▶ [INPUT]:

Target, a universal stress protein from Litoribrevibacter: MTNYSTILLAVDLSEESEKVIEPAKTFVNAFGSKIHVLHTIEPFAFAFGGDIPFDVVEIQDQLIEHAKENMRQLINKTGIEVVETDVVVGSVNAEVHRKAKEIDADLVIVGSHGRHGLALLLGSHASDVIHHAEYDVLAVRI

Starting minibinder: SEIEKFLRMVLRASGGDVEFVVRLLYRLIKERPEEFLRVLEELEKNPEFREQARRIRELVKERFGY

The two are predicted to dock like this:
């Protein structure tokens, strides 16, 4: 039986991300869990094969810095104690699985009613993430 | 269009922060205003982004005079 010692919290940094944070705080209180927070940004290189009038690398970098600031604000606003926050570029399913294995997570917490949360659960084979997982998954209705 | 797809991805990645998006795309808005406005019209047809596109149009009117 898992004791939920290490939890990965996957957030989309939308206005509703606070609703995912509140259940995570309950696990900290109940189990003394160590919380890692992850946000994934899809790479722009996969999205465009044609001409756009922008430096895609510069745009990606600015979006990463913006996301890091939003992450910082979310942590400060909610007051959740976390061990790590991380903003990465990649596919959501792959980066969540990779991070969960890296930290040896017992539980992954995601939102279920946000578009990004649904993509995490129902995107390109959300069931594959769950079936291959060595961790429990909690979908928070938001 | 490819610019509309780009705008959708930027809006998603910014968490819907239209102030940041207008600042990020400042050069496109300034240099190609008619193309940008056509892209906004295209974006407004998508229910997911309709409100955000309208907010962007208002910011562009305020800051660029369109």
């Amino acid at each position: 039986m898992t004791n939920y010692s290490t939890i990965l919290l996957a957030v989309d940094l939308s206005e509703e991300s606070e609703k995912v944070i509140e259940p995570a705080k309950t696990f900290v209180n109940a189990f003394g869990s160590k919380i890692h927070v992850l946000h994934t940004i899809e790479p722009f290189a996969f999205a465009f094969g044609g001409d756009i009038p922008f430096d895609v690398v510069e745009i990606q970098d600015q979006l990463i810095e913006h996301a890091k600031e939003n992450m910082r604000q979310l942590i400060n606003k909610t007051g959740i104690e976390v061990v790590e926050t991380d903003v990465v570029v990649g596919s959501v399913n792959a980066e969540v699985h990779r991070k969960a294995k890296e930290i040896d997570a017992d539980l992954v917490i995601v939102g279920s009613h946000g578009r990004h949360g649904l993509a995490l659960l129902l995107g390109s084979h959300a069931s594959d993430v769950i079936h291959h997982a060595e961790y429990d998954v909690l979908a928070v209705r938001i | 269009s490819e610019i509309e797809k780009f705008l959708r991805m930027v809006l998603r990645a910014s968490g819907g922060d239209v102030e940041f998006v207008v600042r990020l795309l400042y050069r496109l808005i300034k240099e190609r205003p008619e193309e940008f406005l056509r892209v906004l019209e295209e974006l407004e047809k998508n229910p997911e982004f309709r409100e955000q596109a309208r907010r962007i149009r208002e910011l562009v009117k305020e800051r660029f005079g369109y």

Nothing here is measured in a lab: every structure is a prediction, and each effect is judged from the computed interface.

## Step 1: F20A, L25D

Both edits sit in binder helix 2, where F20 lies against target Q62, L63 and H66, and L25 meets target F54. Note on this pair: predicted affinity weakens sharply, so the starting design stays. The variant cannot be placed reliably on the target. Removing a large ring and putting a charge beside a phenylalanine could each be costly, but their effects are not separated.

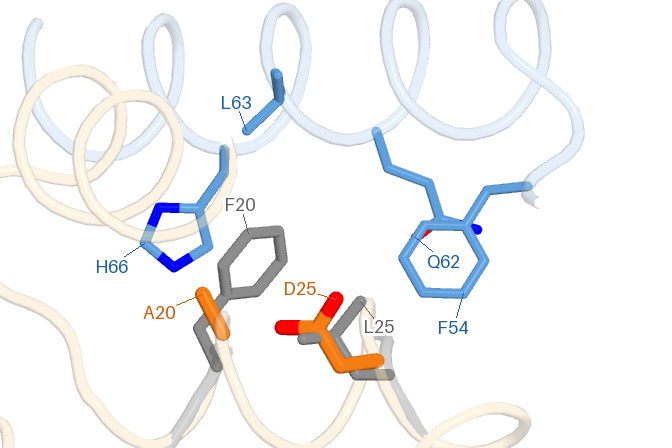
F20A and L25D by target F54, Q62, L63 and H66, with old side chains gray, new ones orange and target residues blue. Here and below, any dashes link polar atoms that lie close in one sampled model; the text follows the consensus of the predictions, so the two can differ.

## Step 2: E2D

▶ [WHAT YOU HAVE TO DO]: What you should output is every line of the records above, from the first through the line containing "The two are", unchanged.

▶ [THE COMPLETED TASK]:
Target, a universal stress protein from Litoribrevibacter: MTNYSTILLAVDLSEESEKVIEPAKTFVNAFGSKIHVLHTIEPFAFAFGGDIPFDVVEIQDQLIEHAKENMRQLINKTGIEVVETDVVVGSVNAEVHRKAKEIDADLVIVGSHGRHGLALLLGSHASDVIHHAEYDVLAVRI

Starting minibinder: SEIEKFLRMVLRASGGDVEFVVRLLYRLIKERPEEFLRVLEELEKNPEFREQARRIRELVKERFGY

The two are predicted to dock like this:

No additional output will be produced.